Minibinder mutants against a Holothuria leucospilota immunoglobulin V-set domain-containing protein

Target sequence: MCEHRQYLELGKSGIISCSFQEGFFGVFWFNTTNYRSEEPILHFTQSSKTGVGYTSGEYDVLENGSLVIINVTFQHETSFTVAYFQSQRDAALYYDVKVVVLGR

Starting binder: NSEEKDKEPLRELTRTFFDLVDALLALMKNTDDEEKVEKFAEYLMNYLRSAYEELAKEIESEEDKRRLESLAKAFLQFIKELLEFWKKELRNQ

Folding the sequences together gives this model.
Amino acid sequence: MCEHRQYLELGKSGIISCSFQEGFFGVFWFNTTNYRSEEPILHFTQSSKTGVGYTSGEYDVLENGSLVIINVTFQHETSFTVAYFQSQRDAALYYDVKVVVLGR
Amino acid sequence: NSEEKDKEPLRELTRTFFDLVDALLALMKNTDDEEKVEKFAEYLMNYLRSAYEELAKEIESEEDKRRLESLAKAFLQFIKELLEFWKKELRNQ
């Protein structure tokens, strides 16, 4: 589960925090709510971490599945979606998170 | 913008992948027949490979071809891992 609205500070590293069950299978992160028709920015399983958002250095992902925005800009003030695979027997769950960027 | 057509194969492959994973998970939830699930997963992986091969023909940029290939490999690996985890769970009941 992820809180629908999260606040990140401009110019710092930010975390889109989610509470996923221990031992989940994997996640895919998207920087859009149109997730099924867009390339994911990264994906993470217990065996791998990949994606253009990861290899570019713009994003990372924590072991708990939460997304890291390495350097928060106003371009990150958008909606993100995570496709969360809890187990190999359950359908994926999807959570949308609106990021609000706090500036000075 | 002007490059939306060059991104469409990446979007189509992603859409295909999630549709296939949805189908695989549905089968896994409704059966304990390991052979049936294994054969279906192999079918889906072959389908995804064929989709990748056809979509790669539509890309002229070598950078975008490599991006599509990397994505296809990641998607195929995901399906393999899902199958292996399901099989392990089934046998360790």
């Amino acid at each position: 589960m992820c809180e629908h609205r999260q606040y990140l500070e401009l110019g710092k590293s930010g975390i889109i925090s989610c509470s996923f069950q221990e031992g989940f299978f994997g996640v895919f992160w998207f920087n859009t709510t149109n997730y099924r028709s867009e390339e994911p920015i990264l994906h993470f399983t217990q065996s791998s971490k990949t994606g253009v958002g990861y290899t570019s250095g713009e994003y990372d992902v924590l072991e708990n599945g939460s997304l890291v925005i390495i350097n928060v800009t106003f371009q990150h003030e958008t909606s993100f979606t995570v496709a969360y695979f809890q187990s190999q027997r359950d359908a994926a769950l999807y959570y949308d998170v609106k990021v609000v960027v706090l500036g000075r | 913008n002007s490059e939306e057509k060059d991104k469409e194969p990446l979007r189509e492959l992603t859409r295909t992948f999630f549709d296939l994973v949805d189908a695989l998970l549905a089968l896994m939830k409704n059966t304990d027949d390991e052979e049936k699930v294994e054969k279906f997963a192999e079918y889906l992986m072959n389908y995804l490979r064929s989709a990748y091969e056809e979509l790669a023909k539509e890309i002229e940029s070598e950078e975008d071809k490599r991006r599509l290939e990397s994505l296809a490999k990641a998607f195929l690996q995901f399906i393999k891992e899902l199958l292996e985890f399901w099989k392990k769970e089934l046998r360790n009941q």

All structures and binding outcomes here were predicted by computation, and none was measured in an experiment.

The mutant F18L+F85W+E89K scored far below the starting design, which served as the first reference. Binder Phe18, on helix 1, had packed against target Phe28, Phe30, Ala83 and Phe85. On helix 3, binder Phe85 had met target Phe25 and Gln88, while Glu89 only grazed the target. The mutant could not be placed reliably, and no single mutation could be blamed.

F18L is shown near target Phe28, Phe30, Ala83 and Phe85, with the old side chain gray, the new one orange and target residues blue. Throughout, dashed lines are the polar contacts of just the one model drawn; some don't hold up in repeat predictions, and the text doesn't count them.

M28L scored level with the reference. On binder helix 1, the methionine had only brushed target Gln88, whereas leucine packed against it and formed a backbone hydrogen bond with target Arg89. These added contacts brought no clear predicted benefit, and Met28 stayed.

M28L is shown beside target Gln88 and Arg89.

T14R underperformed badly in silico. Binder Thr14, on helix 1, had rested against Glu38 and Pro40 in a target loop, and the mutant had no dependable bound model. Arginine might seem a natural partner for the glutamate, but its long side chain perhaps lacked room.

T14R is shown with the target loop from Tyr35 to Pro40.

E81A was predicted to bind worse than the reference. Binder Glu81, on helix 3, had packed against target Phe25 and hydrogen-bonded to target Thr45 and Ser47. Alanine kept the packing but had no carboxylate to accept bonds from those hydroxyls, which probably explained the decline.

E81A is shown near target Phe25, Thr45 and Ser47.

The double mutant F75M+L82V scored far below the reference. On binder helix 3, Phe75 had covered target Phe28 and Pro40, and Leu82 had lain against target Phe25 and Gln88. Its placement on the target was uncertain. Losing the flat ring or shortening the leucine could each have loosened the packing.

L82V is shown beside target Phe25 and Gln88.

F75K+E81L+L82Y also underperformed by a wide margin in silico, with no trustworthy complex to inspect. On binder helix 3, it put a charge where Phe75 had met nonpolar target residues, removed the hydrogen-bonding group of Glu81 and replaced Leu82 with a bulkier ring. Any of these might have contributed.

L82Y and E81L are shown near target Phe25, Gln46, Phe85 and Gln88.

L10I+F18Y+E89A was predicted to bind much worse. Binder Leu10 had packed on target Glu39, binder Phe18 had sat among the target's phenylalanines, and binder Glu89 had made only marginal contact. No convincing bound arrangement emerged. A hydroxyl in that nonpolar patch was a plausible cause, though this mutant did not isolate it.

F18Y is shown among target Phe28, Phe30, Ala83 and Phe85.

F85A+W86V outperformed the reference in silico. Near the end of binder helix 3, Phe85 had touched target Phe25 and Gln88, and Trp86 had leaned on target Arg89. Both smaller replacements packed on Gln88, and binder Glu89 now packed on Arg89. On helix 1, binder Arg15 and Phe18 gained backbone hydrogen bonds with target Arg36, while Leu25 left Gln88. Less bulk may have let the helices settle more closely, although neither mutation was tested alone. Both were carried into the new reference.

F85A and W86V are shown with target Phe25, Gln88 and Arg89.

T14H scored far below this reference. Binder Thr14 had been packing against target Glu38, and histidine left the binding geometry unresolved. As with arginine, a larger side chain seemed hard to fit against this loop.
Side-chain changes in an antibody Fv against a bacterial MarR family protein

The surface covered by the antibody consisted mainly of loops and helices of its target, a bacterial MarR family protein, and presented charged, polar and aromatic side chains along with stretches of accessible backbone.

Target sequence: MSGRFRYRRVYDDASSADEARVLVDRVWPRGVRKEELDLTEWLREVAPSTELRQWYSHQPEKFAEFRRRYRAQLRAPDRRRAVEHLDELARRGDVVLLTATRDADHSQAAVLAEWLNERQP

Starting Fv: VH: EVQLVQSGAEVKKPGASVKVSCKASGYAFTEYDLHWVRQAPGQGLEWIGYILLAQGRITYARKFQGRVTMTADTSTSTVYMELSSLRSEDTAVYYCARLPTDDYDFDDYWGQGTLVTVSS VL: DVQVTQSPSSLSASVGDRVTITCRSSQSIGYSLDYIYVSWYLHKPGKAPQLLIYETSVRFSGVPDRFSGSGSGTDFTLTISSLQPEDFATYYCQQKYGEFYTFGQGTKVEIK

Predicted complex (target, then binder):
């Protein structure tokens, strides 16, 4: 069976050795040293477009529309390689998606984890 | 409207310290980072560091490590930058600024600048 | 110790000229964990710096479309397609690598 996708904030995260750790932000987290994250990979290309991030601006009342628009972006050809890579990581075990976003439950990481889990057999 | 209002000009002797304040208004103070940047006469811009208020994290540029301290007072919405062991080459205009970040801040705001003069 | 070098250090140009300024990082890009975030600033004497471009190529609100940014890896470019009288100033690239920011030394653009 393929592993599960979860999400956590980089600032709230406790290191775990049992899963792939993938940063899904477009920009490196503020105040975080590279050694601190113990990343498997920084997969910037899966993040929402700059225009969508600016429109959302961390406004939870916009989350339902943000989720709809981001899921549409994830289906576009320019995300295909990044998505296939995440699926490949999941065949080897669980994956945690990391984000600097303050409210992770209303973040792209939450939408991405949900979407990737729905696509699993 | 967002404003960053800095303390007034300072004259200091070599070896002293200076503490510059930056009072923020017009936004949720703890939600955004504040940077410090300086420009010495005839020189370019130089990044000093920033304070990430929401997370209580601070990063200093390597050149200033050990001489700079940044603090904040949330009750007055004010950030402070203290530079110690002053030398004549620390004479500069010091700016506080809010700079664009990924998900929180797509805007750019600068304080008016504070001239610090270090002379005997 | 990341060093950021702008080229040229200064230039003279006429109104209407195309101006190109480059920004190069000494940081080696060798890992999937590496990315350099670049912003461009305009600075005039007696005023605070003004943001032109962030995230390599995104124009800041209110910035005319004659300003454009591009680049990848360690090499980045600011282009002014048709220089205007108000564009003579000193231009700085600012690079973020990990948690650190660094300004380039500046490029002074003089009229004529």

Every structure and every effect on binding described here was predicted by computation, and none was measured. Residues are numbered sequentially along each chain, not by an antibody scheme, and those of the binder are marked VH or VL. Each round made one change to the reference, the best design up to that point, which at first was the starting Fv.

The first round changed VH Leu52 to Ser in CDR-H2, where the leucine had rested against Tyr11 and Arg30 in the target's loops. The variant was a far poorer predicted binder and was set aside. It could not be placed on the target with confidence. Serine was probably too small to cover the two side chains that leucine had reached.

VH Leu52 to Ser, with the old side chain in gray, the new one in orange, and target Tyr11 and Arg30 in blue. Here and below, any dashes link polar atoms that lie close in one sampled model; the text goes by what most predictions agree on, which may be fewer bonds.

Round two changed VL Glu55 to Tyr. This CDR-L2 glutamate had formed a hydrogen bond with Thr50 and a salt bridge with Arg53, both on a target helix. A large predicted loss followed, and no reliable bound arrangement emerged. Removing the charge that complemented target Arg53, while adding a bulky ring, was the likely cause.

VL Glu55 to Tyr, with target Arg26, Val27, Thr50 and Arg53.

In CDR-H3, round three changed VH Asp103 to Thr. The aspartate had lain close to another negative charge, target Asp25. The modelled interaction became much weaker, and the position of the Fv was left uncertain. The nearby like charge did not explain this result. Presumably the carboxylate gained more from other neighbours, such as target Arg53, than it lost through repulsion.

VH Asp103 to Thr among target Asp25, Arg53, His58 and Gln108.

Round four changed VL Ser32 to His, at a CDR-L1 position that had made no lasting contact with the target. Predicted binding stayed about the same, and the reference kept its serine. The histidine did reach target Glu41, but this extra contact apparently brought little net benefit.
+++
What is expected. With the line holding "F18L is shown" as the first and the line holding "E81A is shown" as the last, please transcribe exactly the lines of the material above in that range and nothing else.

The completed task.
F18L is shown near target Phe28, Phe30, Ala83 and Phe85, with the old side chain gray, the new one orange and target residues blue. Throughout, dashed lines are the polar contacts of just the one model drawn; some don't hold up in repeat predictions, and the text doesn't count them.

M28L scored level with the reference. On binder helix 1, the methionine had only brushed target Gln88, whereas leucine packed against it and formed a backbone hydrogen bond with target Arg89. These added contacts brought no clear predicted benefit, and Met28 stayed.

M28L is shown beside target Gln88 and Arg89.

T14R underperformed badly in silico. Binder Thr14, on helix 1, had rested against Glu38 and Pro40 in a target loop, and the mutant had no dependable bound model. Arginine might seem a natural partner for the glutamate, but its long side chain perhaps lacked room.

T14R is shown with the target loop from Tyr35 to Pro40.

E81A was predicted to bind worse than the reference. Binder Glu81, on helix 3, had packed against target Phe25 and hydrogen-bonded to target Thr45 and Ser47. Alanine kept the packing but had no carboxylate to accept bonds from those hydroxyls, which probably explained the decline.

E81A is shown near target Phe25, Thr45 and Ser47.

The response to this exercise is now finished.